Items from a data source
[Start of section]
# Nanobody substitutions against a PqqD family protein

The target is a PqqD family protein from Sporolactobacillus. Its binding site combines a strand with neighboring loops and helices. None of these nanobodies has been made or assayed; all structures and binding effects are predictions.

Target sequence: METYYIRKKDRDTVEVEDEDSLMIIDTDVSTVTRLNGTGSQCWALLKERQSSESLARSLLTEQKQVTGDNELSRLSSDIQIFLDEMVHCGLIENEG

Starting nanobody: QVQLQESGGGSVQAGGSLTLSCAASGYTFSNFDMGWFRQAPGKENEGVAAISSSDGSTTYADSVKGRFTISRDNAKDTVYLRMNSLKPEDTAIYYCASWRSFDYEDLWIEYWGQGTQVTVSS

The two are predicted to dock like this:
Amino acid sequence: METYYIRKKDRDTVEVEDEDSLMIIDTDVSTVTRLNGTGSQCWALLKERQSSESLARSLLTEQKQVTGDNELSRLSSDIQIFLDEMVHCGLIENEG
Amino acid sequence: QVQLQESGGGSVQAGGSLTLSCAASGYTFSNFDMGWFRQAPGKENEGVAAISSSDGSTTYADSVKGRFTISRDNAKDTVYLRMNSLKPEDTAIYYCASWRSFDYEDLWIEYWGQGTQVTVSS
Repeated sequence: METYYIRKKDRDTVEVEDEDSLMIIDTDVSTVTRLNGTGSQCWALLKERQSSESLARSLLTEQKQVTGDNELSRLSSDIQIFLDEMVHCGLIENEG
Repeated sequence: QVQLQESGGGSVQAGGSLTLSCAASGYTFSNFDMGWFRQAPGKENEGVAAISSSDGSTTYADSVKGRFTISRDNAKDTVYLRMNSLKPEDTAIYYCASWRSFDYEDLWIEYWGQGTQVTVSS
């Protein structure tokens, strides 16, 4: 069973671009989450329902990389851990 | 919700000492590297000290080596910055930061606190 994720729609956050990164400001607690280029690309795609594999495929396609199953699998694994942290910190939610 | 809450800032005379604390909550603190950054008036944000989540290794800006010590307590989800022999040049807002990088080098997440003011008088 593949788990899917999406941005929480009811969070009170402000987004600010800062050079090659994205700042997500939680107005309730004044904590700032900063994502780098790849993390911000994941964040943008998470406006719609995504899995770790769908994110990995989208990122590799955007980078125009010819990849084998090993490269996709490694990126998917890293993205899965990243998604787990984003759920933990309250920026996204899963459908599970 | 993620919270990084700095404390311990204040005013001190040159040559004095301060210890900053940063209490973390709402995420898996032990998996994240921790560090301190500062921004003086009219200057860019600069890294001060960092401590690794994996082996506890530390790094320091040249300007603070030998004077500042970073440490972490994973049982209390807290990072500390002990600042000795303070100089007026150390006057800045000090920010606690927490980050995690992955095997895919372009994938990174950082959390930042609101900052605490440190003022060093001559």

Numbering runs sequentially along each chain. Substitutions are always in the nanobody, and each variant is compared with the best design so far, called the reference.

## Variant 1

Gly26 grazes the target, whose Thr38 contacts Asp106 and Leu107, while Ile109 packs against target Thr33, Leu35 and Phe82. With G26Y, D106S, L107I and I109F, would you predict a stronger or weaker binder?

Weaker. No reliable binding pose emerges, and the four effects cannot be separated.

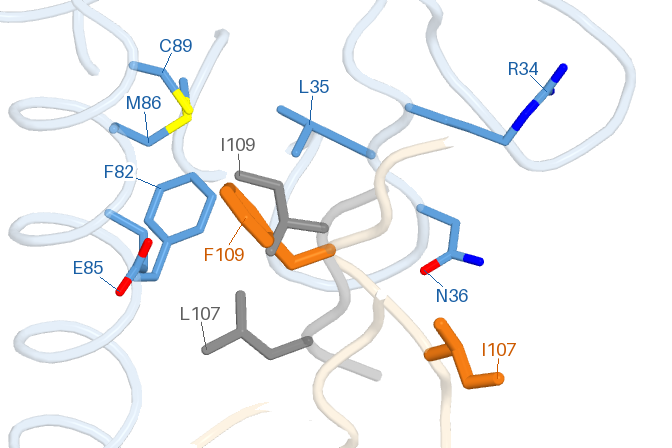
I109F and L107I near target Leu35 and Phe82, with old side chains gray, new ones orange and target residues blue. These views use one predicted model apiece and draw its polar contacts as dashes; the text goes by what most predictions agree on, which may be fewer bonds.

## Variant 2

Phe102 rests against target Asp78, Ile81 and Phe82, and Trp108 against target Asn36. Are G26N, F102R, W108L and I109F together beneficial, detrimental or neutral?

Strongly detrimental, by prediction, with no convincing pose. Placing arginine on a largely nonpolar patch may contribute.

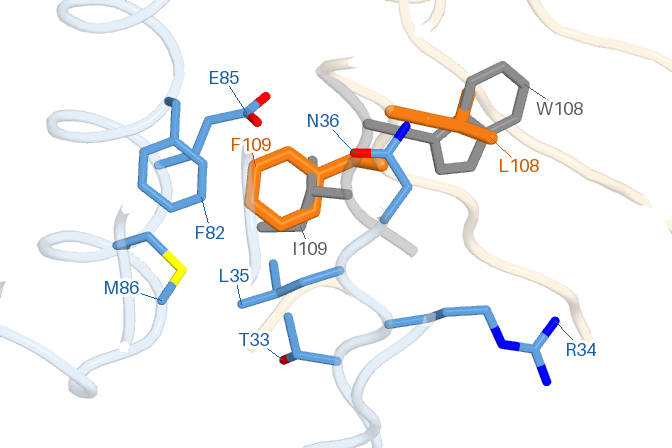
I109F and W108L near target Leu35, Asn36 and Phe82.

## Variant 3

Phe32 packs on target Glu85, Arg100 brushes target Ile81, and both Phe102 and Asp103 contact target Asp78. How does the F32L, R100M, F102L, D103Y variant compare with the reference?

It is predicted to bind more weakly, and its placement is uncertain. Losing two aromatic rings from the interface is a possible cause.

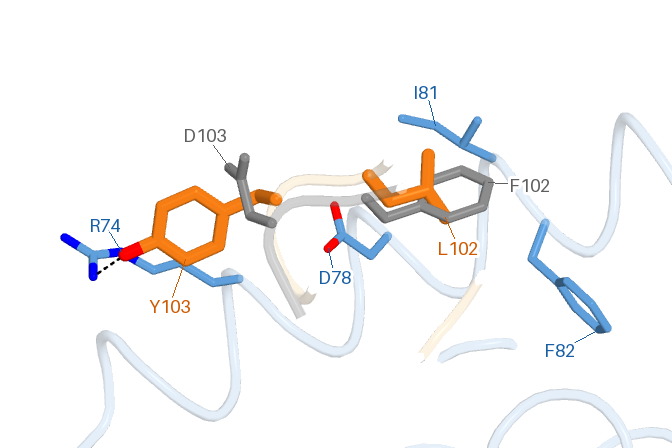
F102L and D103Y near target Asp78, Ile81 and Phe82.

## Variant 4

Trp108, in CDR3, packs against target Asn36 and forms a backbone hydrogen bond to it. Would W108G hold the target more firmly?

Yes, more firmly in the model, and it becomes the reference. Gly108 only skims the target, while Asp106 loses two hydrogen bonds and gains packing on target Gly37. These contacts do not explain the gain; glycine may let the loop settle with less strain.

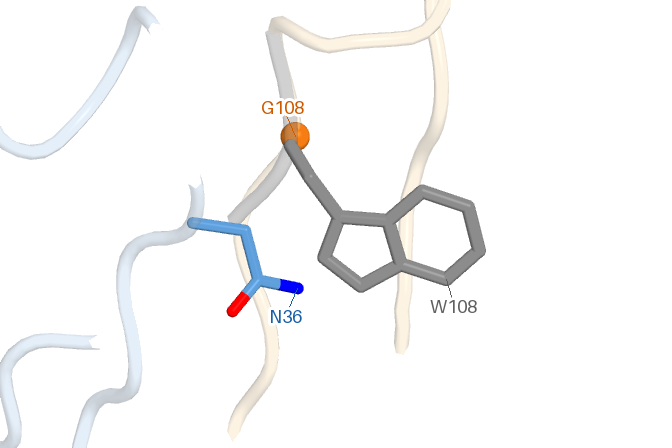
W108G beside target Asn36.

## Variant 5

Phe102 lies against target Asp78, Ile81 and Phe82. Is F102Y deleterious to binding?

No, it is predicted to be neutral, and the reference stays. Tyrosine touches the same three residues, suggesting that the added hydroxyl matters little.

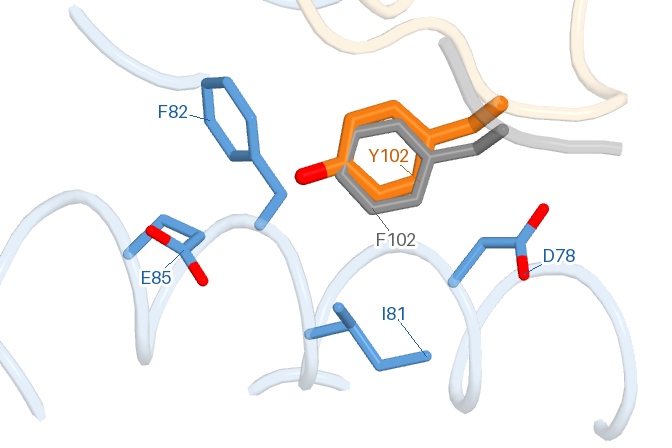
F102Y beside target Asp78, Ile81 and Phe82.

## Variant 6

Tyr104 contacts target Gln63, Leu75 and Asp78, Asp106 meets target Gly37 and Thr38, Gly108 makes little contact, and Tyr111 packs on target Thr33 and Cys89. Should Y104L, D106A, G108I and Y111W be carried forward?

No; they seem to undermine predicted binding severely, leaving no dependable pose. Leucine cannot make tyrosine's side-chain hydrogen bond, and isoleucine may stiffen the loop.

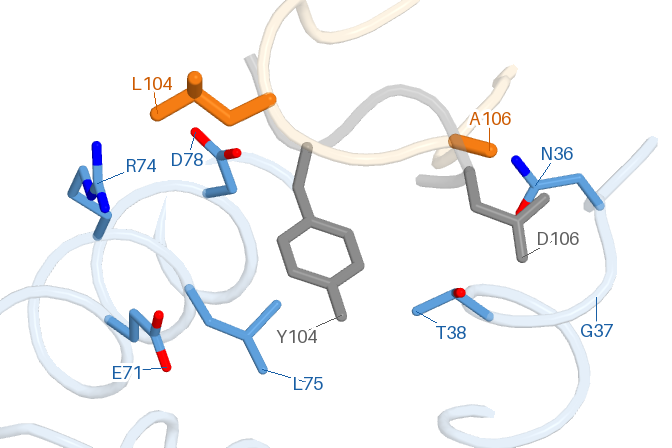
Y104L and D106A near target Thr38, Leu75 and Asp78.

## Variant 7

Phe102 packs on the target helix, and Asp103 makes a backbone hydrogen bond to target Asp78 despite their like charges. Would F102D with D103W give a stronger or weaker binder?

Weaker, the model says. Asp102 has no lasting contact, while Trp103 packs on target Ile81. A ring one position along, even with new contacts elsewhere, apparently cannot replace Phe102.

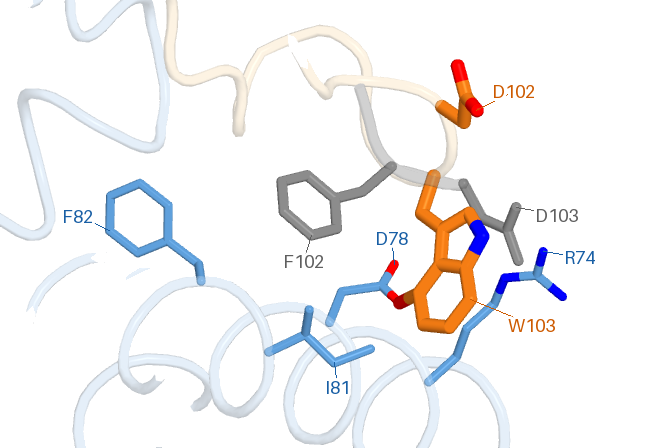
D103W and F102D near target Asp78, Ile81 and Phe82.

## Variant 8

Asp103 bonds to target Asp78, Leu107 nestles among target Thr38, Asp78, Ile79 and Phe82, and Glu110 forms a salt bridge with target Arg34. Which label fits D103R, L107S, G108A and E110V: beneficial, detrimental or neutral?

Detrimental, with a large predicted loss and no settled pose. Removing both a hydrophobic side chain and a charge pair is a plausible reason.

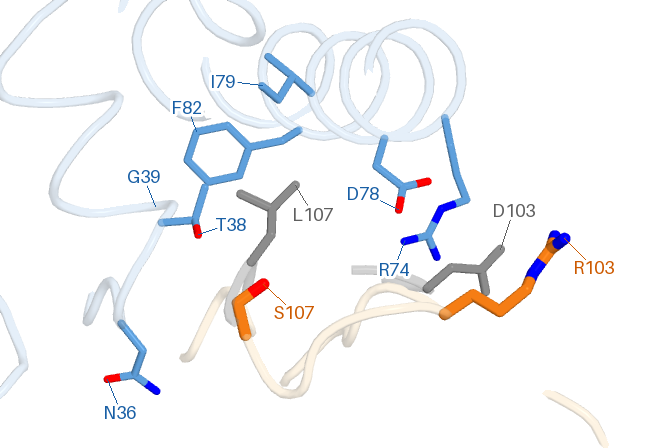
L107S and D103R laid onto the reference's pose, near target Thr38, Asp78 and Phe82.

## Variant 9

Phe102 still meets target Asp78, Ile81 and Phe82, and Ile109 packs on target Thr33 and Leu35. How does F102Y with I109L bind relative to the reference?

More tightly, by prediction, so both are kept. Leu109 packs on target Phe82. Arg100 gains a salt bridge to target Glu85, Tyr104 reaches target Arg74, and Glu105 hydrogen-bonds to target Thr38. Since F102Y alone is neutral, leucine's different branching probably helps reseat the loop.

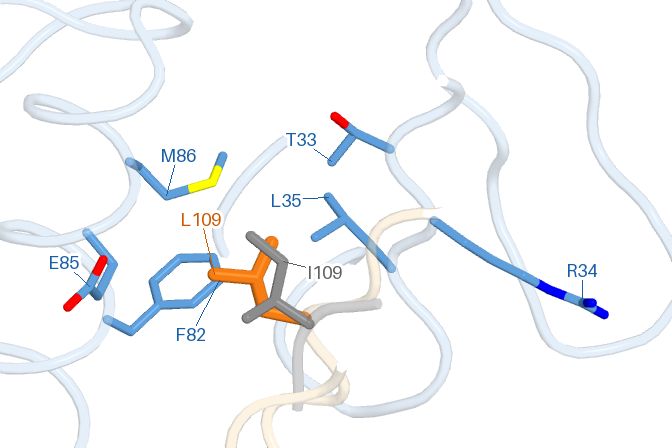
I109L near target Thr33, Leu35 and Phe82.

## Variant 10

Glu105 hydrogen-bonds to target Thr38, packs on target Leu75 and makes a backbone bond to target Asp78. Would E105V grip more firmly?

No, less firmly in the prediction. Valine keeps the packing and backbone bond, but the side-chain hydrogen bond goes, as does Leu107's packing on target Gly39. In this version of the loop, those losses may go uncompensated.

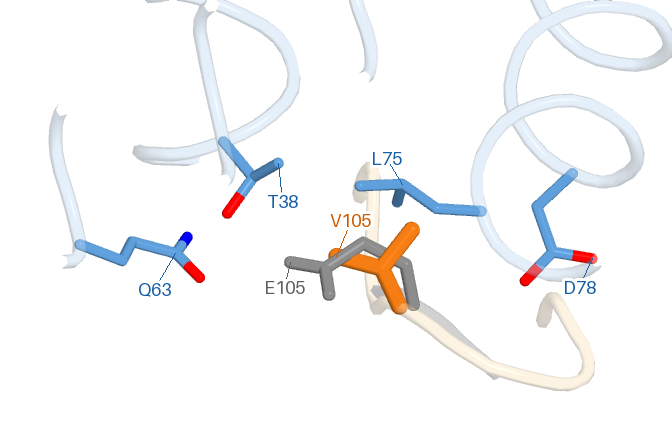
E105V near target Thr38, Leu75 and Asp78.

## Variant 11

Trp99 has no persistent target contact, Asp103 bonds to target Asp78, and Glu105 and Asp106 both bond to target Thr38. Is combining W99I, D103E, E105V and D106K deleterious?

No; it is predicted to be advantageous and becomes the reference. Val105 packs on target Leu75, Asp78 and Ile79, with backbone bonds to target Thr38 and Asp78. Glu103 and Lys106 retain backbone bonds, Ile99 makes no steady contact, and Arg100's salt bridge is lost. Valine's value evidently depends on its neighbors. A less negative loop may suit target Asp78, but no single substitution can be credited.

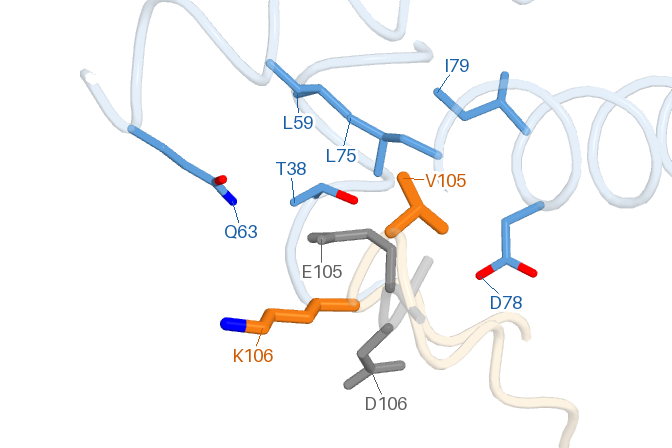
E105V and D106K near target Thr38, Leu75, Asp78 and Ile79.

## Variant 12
[End of section]
[Start of section]
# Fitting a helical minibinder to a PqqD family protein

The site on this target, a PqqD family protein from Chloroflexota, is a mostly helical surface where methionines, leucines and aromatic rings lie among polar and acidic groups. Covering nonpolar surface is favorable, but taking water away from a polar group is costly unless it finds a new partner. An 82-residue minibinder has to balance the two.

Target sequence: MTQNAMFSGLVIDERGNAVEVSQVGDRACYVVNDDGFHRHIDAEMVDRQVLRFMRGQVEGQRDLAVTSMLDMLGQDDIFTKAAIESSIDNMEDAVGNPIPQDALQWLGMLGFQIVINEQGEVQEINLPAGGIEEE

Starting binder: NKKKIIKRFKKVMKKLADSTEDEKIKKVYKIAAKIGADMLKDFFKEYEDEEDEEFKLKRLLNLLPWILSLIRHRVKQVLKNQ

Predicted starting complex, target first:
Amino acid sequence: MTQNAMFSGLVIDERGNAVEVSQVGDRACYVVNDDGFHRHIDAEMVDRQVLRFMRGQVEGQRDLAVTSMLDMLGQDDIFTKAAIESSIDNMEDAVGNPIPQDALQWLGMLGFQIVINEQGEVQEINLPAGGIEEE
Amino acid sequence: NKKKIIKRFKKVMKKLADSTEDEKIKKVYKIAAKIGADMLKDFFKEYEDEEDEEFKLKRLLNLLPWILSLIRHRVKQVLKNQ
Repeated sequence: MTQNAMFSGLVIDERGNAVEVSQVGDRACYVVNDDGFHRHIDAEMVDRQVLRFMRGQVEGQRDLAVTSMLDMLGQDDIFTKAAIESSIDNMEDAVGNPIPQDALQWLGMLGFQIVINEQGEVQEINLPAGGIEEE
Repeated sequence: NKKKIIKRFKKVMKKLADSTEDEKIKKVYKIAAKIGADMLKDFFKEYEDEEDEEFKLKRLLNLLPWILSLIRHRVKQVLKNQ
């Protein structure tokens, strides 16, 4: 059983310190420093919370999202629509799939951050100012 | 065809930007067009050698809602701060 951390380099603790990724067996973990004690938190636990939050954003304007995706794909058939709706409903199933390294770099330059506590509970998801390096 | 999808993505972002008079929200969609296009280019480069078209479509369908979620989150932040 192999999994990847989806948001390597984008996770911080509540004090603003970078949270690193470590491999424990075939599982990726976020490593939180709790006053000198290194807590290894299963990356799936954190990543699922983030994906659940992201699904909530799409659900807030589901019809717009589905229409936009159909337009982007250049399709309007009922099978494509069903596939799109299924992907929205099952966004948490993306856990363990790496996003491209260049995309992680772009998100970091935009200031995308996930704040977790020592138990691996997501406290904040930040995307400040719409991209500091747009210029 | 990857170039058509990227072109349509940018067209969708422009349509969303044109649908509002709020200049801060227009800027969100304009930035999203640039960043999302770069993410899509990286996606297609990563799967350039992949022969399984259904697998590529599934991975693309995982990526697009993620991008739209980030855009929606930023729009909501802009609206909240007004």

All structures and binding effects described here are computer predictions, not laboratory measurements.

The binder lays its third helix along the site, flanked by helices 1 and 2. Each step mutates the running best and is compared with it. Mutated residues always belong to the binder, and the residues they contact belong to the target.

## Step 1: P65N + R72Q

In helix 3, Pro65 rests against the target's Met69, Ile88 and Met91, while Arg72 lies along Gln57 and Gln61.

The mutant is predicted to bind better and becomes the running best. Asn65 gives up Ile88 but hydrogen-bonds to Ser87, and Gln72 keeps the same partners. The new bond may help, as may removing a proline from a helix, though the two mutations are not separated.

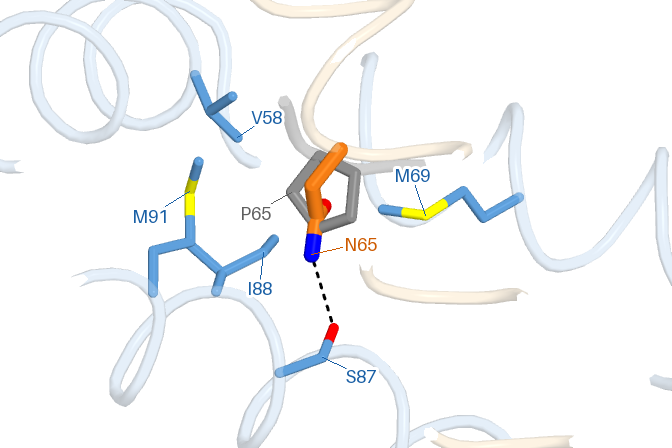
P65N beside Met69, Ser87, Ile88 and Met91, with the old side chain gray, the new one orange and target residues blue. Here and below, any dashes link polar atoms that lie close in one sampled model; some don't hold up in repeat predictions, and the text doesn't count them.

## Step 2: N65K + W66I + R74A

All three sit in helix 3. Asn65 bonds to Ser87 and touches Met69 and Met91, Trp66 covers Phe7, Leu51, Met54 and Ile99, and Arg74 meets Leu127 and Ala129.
[End of section]
What needs to be done:
For the word "stronger", go through the records and show each line that carries it.

Solution to the exercise:
Gly26 grazes the target, whose Thr38 contacts Asp106 and Leu107, while Ile109 packs against target Thr33, Leu35 and Phe82. With G26Y, D106S, L107I and I109F, would you predict a stronger or weaker binder?
Phe102 packs on the target helix, and Asp103 makes a backbone hydrogen bond to target Asp78 despite their like charges. Would F102D with D103W give a stronger or weaker binder?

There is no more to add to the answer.